Теперь у меня было достаточно денег, чтобы предпринимать частые экскурсии в Версаль, а это давало мне возможность все глубже окунаться в требуемую атмосферу. Повторилось, но в еще большей степени, то, что я уже испытал в России в острый период своего увлечения Царским Селом и Петергофом. И на сей раз я доходил подчас до чего-то близкого к галлюцинации — особенно когда я, получив на то разрешение, часами бродил по парадным залам дворца или по тем комнатам Северного аттика, где была сгруппирована богатейшая коллекция портретов разных эпох. Полное одиночество получалось там в пасмурные и ненастные дни, которые я вообще любил и без того и которые не способны были меня удержать от паломничества к тем личностям, с которыми я вошел в какой-то интимный контакт благодаря чтению мемуаров и исторических книг.

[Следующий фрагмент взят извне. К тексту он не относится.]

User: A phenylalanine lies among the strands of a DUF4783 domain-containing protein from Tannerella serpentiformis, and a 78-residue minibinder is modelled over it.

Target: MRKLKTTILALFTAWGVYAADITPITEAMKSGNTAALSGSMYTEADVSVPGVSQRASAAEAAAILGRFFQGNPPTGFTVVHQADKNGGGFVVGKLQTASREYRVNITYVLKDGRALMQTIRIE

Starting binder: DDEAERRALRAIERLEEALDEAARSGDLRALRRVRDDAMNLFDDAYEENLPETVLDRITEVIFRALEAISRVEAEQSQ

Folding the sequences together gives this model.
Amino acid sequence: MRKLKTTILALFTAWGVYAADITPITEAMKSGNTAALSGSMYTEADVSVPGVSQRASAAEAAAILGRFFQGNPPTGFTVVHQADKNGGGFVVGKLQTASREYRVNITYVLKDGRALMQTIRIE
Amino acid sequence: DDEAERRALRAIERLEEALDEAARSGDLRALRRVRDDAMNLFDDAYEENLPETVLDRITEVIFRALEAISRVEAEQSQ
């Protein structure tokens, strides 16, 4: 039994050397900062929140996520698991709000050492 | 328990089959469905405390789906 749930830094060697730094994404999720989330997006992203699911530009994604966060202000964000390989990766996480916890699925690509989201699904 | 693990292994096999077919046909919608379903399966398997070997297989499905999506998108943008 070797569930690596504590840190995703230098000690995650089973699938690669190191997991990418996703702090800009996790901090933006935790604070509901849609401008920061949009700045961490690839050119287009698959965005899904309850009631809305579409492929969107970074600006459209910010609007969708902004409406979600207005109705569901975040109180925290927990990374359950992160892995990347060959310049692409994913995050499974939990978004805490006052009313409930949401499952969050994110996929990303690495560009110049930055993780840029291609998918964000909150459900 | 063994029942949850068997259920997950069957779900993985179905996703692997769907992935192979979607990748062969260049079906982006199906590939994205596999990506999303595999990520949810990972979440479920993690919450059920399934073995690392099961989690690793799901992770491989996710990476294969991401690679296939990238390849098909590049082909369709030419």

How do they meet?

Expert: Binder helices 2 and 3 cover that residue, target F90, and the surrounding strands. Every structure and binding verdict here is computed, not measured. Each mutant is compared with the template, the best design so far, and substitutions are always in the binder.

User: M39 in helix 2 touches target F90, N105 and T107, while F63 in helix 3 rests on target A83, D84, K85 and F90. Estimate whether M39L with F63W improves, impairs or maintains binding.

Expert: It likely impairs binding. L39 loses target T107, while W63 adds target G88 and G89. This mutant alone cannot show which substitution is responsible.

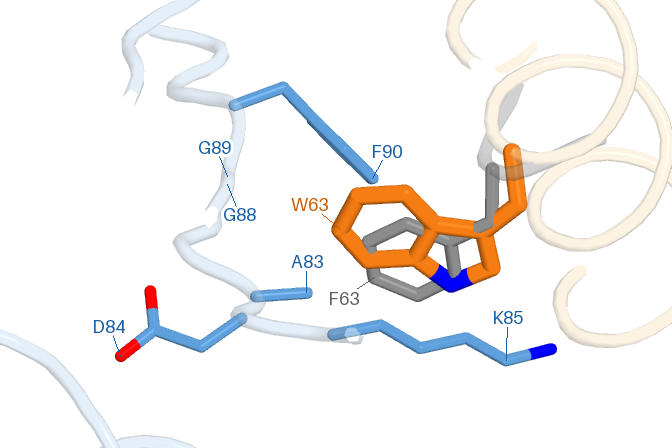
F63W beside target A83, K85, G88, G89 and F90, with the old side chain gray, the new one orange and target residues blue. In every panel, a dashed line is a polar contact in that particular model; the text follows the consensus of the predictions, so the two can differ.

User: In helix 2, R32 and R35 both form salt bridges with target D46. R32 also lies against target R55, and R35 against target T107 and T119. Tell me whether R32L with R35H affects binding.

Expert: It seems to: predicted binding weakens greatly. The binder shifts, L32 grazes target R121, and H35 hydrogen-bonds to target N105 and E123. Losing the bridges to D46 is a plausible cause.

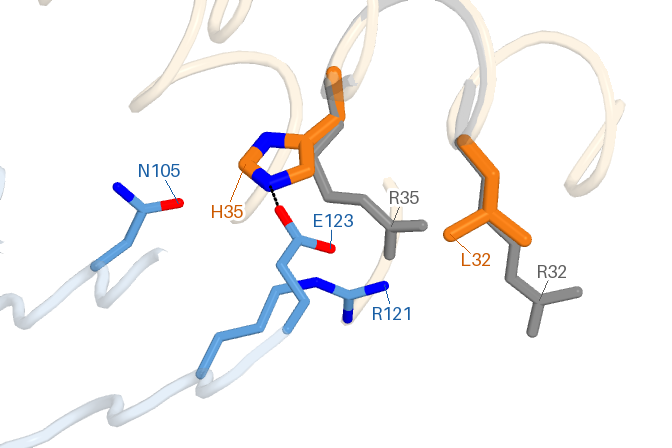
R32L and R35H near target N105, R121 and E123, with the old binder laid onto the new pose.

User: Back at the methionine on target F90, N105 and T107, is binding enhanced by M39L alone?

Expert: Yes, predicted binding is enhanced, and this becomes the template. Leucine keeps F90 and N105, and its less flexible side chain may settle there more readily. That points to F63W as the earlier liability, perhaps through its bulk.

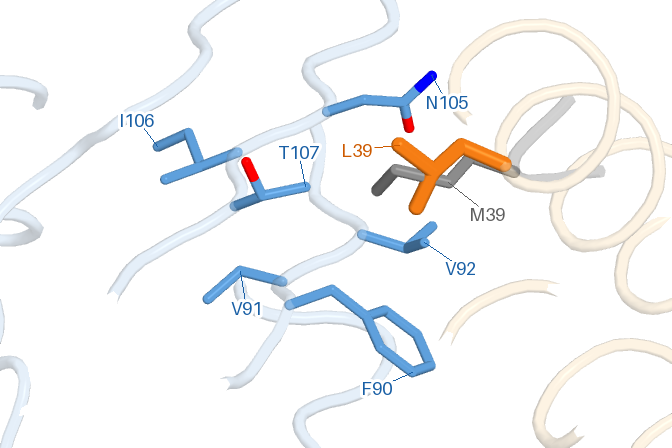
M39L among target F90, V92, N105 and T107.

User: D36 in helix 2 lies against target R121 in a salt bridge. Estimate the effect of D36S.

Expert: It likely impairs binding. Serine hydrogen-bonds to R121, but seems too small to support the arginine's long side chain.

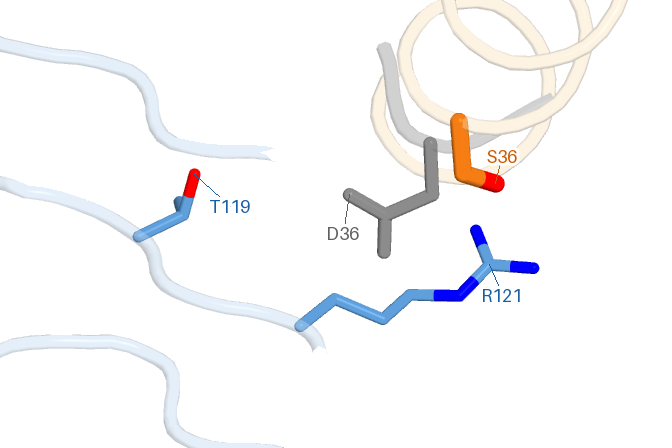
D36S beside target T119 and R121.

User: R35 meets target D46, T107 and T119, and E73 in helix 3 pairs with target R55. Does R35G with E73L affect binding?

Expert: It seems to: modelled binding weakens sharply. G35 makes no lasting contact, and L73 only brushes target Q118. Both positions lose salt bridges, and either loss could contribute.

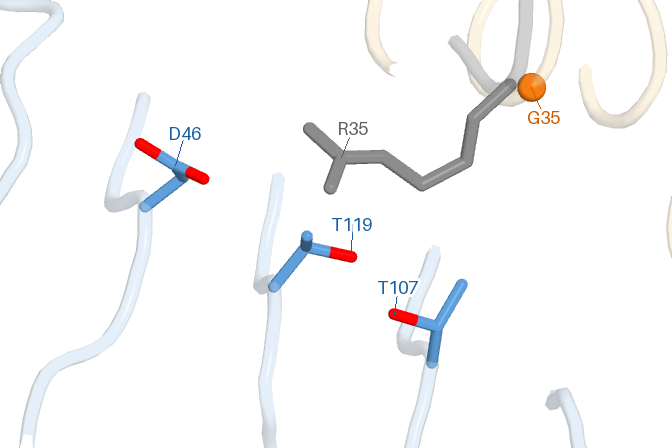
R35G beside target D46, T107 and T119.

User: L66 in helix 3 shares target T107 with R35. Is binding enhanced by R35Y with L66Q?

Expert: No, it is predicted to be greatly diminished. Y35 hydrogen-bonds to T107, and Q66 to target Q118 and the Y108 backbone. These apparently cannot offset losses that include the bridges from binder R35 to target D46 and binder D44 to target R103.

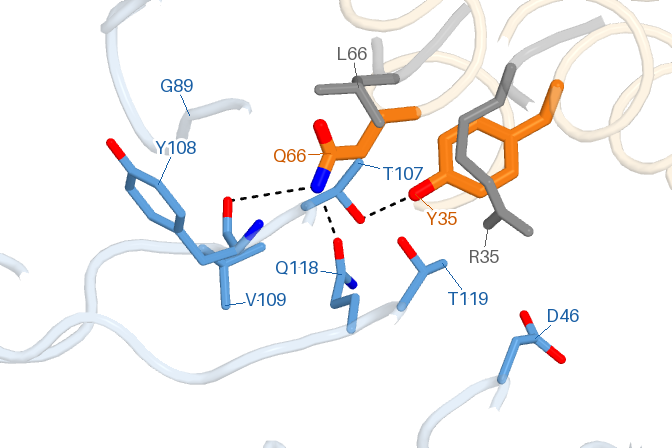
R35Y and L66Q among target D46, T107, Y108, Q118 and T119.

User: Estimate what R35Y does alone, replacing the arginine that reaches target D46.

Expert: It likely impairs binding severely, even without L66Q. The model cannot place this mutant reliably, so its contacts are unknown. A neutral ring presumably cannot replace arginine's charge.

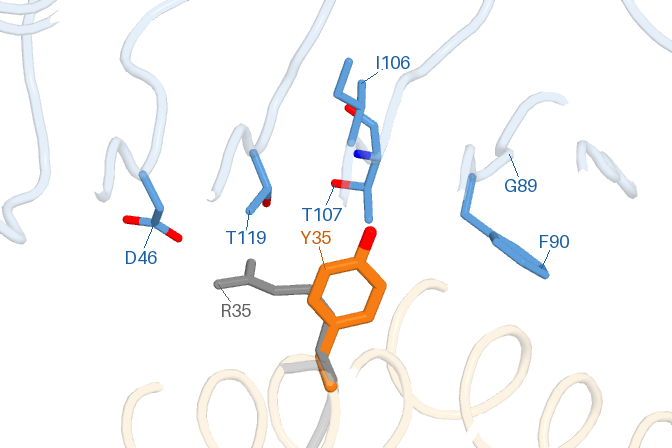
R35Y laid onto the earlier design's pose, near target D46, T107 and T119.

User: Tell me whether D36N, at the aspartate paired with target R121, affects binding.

В это же время стала сильно пополняться моя собственная коллекция. Между прочим, я поставил себе за правило каждую неделю посещать халкографию Лувра, и каждый раз я с чувством охотника, овладевавшего какой-либо ценной дичью, уносил оттуда по гравюре, по две, по три, изображающие либо какие-то празднества в Версальском дворце, либо виды Парижа и его окрестностей XVIII века. Все чаще я заходил теперь в лавки Пруте и Манжена, а между мной и Костей Сомовым стал даже тогда намечаться род коллекционерского соревнования; до настоящей и болезненной конкуренции у нас все же с ним не дошло.
Вообще все это время в течение первых недель после возвращения из Петербурга у меня было довольно много свободного времени, так как Тенишевых не было в Париже. Позже, к весне, в мае, а именно с момента, когда прибыли к сезону обе княгини, — положение сильно изменилось. Возобновились обеды, завтраки, поздние беседы в будуаре княгини и разные выезды с Тенишевыми по выставкам, театрам, концертам. Я употреблял все старания, чтобы княгиня продолжала делать свои пополнения коллекции и русских и иностранных мастеров (между прочим, она купила тогда у Сомова его прелестную масляную картинку «В лесу», а Обер, по ее заказу, чудесно вылепил ее юркую собачку-грифона) и чтобы она забыла обиду, нанесенную ей отказом от принятия в музей иностранной части собрания. Временами мне удавалось и как бы гальванизировать ее коллекционерскую страсть. В то же время именно этот период можно считать за вершину нашей дружбы. Внимательное отношение княгини Марии Клавдиевны ко мне очень повысилось с момента моего успеха на выставке в Петербурге, а замечательный такт княгини Четвертинской скрашивал то, что было не совсем приятного в этом моем порабощении. Новой и самой увлекательной темой наших бесед был теперь затеянный Сережей наш журнал. Тенишева была тогда полна самых радужных надежд на этот счет и горела желанием лично как-то принимать участие в журнале. Ее, между прочим, занимала мысль создать обложку к нему, и она несколько часов в день проводила, запершись в комнате, служившей ей мастерской, в поисках композиции, которая выражала бы главную цель издания. Однако бедная Мария Клавдиевна так и не удостоилась чести выступить в собственном журнале. Сережа безжалостно и безапелляционно отверг этот опыт, и надо сказать, что он был совершенно прав. Зато княгине эта неудача не могла послужить поощрением к дальнейшему активному участию в том органе, который она считала своим и который ей уже начинал стоить немало денег.